= Beginning of Section =

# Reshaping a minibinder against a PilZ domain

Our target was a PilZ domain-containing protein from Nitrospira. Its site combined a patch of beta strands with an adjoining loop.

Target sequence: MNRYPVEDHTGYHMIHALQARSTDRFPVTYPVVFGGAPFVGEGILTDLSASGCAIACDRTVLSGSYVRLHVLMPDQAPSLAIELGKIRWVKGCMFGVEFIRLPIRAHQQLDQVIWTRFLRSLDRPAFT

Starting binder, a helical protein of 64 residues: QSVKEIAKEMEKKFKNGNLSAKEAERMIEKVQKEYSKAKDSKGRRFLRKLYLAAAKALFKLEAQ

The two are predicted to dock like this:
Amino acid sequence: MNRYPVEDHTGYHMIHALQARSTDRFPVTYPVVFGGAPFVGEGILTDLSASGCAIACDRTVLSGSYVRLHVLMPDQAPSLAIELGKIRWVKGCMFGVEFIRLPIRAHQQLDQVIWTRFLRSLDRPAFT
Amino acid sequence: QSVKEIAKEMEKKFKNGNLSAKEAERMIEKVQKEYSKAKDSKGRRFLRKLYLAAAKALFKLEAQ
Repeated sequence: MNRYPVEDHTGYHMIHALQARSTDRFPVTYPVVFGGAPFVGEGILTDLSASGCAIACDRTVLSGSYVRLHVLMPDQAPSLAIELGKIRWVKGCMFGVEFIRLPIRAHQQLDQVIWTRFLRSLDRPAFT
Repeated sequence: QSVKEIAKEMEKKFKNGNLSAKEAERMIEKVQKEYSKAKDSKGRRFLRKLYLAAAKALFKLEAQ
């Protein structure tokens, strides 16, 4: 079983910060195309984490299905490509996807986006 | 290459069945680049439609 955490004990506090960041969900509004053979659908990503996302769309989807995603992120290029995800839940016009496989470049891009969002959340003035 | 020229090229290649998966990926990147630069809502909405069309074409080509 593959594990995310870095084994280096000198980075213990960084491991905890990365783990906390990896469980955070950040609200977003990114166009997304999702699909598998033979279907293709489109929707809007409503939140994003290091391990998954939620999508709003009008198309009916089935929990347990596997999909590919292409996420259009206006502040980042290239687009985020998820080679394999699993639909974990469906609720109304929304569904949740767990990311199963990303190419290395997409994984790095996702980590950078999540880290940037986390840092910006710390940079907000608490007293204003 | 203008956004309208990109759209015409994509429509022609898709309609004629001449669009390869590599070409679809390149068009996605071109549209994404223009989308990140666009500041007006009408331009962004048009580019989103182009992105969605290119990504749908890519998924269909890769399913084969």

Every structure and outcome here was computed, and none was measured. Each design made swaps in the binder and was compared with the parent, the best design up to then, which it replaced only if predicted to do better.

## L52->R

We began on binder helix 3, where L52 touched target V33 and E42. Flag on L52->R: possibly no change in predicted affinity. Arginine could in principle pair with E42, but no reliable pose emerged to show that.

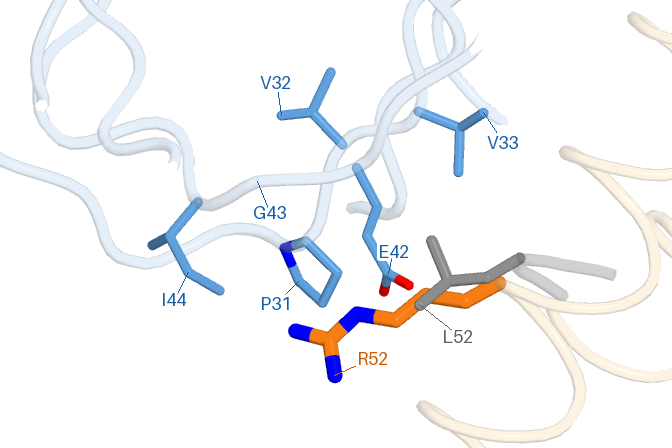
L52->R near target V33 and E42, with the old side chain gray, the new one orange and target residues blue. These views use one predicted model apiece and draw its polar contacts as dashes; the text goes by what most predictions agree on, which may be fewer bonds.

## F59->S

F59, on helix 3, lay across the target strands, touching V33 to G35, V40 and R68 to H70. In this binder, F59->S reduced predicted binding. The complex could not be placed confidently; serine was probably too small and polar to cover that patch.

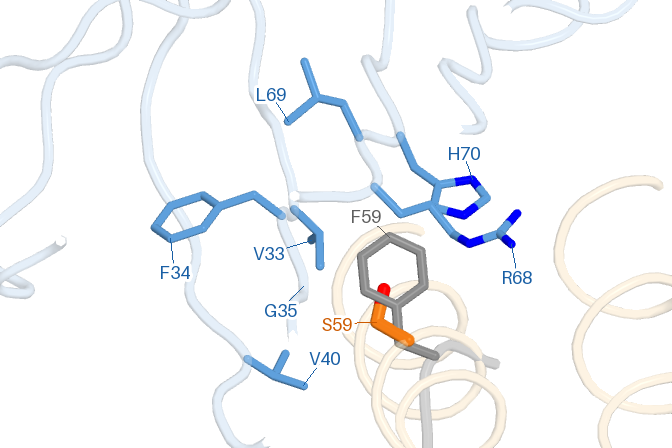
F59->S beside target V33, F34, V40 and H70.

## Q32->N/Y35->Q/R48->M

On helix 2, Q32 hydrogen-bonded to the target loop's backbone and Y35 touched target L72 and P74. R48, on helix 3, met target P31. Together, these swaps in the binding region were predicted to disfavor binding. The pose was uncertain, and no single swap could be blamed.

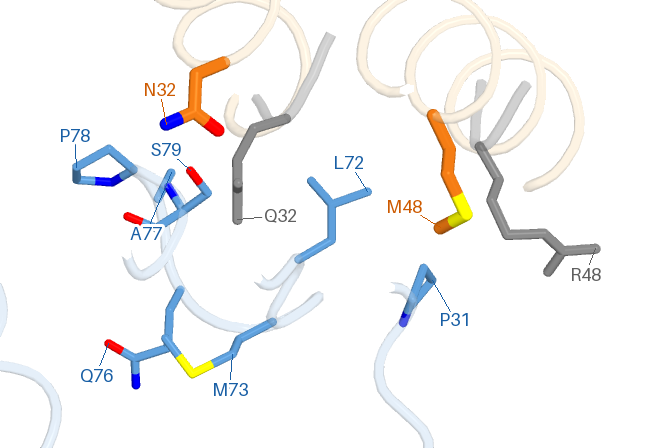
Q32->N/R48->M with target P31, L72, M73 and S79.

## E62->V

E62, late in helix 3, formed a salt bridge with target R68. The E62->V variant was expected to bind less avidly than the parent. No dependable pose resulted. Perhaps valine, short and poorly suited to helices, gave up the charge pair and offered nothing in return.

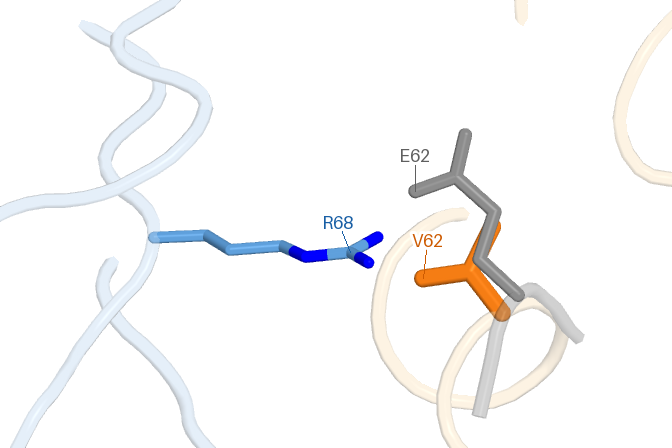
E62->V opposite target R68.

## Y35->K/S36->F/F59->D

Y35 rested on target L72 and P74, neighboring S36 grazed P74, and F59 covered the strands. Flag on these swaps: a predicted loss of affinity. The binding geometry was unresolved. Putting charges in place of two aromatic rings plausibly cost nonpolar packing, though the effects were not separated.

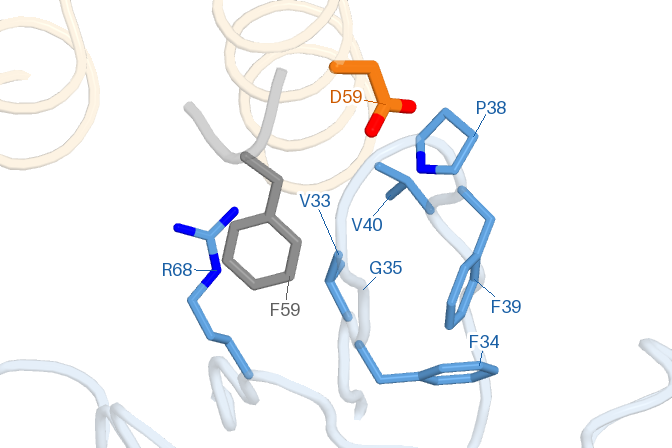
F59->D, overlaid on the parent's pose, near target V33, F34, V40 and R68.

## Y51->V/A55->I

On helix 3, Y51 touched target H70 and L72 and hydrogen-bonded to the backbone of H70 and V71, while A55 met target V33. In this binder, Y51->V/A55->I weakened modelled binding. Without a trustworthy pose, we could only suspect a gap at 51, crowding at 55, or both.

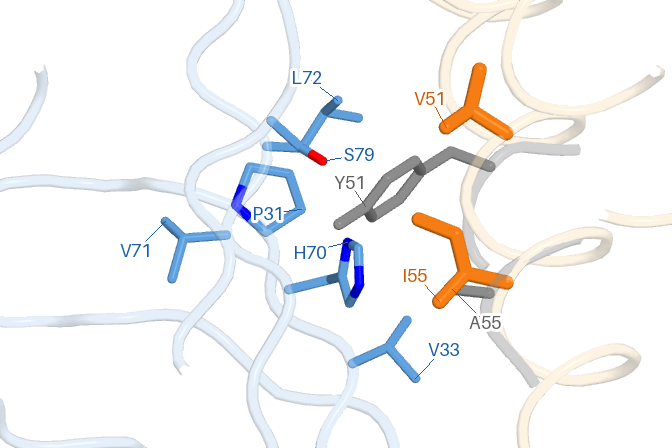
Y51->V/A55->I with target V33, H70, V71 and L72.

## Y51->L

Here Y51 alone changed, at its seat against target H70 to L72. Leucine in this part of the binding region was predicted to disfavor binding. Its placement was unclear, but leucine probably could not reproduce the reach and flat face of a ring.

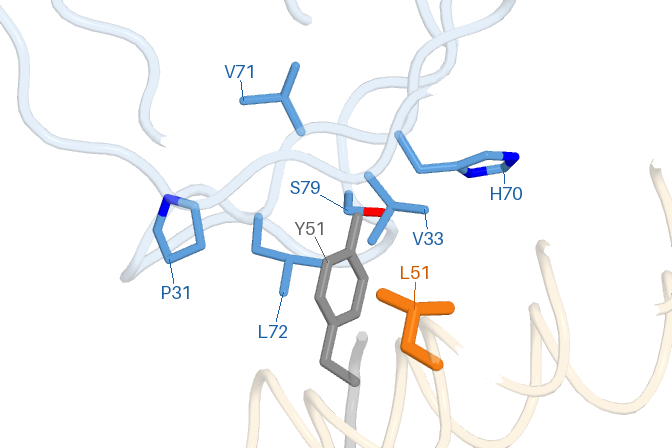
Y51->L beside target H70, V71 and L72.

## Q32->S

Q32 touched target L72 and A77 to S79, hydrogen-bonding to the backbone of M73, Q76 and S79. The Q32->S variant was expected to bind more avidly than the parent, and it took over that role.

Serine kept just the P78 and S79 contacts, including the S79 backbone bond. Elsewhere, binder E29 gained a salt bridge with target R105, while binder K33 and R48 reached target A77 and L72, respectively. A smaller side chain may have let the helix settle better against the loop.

= End of Section =

■ YOUR ASSIGNMENT
Which lines above hold the string "MNRYPVEDHTGYHMIHALQARSTDRFPVTYPVVFGGAPFVGEGILTDLSASGCAIACDRTVLSGSYVRLHVLMPDQAPSLAIELGKIRWVKGCMFGVEFIRLPIRAHQQLDQVIWTRFLRSLDRPAFT"? Copy each of them.

■ SOLUTION TO THE EXERCISE
Target sequence: MNRYPVEDHTGYHMIHALQARSTDRFPVTYPVVFGGAPFVGEGILTDLSASGCAIACDRTVLSGSYVRLHVLMPDQAPSLAIELGKIRWVKGCMFGVEFIRLPIRAHQQLDQVIWTRFLRSLDRPAFT
Amino acid sequence: MNRYPVEDHTGYHMIHALQARSTDRFPVTYPVVFGGAPFVGEGILTDLSASGCAIACDRTVLSGSYVRLHVLMPDQAPSLAIELGKIRWVKGCMFGVEFIRLPIRAHQQLDQVIWTRFLRSLDRPAFT
Repeated sequence: MNRYPVEDHTGYHMIHALQARSTDRFPVTYPVVFGGAPFVGEGILTDLSASGCAIACDRTVLSGSYVRLHVLMPDQAPSLAIELGKIRWVKGCMFGVEFIRLPIRAHQQLDQVIWTRFLRSLDRPAFT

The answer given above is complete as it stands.